One Small Step for Mitt, a Big Step for Blackwater Published on Sunday, December 02, 2007.
Source: TruthNews - Kurt Nimmo
"...CNN’s Anderson Cooper tried to clarify matters a bit, asking the former governor if he believes waterboarding is, in fact, torture. Romney hedged again, but sounded like he would utilize the torture technique if elected.”
Of course he would. Because he is a neocon. In fact, the entire Republican line-up, with the single exception of Ron Paul, are neocons that will, if elected — and none of them will — continue the neocon program.

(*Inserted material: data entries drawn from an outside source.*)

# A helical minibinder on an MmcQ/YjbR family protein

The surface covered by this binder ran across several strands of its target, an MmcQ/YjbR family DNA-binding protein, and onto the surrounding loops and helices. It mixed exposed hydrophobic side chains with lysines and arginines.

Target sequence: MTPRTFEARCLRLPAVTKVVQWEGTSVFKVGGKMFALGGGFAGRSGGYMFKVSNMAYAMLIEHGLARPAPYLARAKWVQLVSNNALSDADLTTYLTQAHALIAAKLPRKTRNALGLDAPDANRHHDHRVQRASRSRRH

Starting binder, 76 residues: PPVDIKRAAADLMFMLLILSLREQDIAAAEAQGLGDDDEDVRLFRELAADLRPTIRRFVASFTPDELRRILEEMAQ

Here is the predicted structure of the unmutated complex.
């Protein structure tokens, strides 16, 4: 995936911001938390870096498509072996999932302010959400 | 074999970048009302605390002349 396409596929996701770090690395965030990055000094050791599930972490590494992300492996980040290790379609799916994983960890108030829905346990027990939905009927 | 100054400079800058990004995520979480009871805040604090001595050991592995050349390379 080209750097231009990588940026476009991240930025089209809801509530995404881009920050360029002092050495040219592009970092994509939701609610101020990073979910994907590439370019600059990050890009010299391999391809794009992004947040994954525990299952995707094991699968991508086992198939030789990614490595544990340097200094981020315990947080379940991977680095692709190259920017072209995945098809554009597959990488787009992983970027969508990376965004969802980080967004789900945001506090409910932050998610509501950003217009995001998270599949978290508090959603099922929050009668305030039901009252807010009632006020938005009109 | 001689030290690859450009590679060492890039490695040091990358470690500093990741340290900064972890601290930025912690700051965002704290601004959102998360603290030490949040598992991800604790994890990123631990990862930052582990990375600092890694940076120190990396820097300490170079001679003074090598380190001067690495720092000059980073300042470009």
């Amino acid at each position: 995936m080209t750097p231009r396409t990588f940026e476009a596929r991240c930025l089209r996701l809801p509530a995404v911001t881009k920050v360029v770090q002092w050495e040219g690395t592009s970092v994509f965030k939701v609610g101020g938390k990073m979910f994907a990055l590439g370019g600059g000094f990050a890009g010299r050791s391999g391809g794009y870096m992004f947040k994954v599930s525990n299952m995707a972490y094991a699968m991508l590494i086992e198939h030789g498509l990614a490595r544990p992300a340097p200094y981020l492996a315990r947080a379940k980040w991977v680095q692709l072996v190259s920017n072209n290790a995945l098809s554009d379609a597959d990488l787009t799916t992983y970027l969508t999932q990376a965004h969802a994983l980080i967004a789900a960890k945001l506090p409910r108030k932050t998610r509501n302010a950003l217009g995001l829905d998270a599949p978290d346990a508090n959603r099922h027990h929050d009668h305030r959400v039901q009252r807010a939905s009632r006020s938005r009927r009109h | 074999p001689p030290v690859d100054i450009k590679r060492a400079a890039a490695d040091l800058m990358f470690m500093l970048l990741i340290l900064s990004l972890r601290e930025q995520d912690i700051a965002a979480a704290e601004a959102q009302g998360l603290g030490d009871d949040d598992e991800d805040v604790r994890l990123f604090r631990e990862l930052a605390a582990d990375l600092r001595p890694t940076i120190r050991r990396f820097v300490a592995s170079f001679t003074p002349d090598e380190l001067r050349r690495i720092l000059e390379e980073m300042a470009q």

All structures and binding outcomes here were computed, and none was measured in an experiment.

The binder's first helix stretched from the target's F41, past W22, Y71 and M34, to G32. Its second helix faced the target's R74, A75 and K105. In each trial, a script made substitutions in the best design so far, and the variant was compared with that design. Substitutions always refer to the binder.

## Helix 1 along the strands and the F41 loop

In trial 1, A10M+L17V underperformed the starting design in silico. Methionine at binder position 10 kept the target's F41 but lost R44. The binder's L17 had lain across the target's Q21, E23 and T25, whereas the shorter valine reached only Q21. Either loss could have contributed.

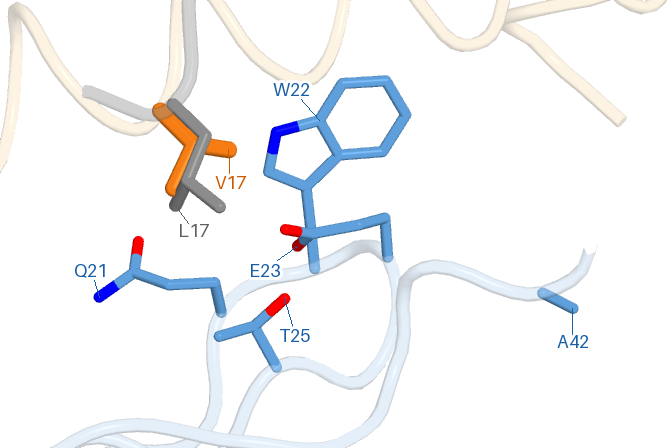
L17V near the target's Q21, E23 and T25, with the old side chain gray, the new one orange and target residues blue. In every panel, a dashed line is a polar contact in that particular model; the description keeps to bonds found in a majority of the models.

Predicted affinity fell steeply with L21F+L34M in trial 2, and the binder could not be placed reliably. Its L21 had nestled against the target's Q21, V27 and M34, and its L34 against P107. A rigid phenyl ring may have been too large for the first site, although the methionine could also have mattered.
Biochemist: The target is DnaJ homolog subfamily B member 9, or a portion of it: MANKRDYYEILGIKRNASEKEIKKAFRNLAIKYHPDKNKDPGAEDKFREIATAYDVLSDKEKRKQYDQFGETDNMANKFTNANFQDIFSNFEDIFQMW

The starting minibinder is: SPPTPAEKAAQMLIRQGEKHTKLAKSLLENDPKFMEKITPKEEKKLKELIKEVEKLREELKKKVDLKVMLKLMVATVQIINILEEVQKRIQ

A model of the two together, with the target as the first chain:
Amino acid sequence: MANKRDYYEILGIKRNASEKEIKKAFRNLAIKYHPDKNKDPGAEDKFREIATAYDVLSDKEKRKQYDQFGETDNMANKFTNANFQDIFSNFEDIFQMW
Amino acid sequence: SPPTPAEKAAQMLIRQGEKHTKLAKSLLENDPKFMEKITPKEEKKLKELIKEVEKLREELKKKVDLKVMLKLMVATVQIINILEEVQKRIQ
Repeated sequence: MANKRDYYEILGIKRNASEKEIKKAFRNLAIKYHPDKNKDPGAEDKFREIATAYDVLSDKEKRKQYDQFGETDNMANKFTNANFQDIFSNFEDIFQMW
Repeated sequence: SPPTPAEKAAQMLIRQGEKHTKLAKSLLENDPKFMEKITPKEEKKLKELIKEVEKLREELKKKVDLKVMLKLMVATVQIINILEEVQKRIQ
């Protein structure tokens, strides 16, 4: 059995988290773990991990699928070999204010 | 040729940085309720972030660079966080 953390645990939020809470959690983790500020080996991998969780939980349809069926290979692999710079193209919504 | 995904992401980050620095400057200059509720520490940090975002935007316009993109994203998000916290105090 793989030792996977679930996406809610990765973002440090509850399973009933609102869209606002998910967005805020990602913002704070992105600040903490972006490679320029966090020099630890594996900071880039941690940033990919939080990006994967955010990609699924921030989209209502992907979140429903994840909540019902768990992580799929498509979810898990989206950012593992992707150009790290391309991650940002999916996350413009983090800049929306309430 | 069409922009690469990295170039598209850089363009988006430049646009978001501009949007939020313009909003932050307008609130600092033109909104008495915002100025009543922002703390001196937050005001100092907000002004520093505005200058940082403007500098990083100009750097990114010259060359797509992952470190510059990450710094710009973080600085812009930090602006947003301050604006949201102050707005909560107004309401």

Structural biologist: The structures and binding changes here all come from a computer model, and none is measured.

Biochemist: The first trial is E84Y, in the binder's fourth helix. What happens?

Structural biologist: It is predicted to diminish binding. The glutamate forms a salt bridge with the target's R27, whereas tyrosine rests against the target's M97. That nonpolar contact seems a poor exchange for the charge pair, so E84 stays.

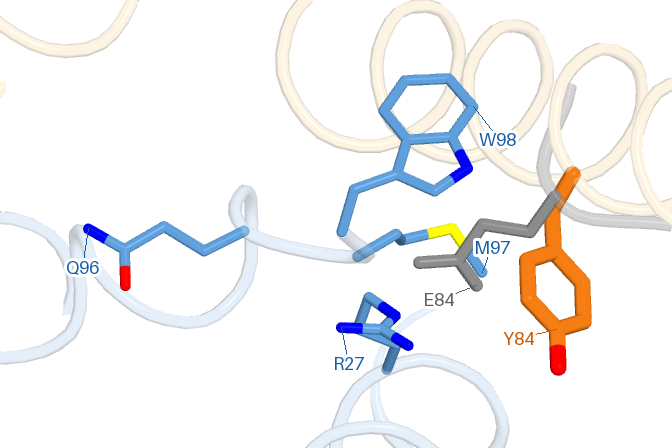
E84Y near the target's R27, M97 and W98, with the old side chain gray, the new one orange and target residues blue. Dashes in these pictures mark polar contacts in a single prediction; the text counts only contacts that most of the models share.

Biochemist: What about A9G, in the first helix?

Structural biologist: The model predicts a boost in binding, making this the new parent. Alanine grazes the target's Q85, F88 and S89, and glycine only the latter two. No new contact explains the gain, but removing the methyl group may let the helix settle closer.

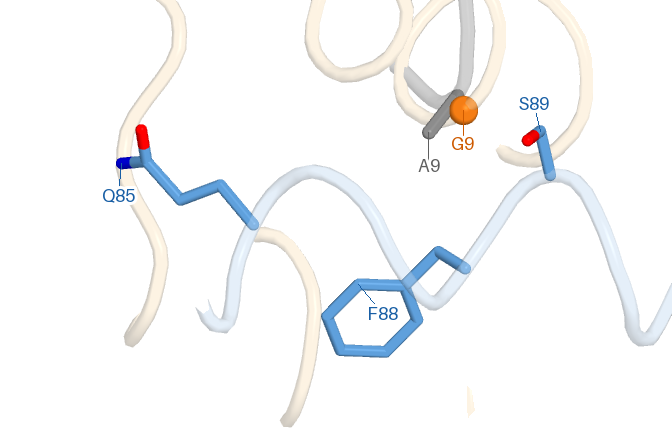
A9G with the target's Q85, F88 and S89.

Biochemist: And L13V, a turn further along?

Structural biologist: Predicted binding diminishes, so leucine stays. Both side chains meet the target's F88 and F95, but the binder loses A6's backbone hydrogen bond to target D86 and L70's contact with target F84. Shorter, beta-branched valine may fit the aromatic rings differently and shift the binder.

“I’m not going to specify the specific means of what is and what is not torture so that the people that we capture will know what things we’re able to do and what things we’re not able to do,” said Romney. “I get that advice from
Cofer Black, who is a person who was responsible for counterterrorism in the CIA for some 35 years.”
Cofer Black is Romney’s counterterrorism policy chief. In September, Spencer Ackerman of TPM Muckraker wrote:
Once he was known as the “Flies On The Eyeballs” guy. Lately, he’s been the vice president of controversial private security company
Blackwater. Now, Cofer Black has a new position: top counterterrorism adviser to Massachusetts Republican Mitt Romney’s presidential campaign.
The one-time chief of the CIA’s Counterterrorist Center got his flamboyant nickname after delivering a famous post-9/11 briefing to President Bush about the CIA’s plans to destroy al-Qaeda in Afghanistan. (”They’ll have flies on their eyeballs” when CIA is done with them, Black is reported to have said.) But that wasn’t Black’s most famous utterance. In September 2002, in his first-ever public testimony before a joint Congressional inquiry into 9/11, Black — by then the head of the State Department’s counterterrorism shop — acknowledged that in terms of the CIA’s “operational flexibility,” after 9/11, “the gloves come off.” In retrospect, it’s considered the first public reference to the agency’s detention, rendition and interrogation policies.
Black left government in 2005 to join Blackwater, whose activities in Iraq have drawn both the ire of the Iraqi government and the opprobrium of House Oversight Committee chairman Henry Waxman (D-CA). But that hasn’t disqualified Black from advising Romney’s campaign.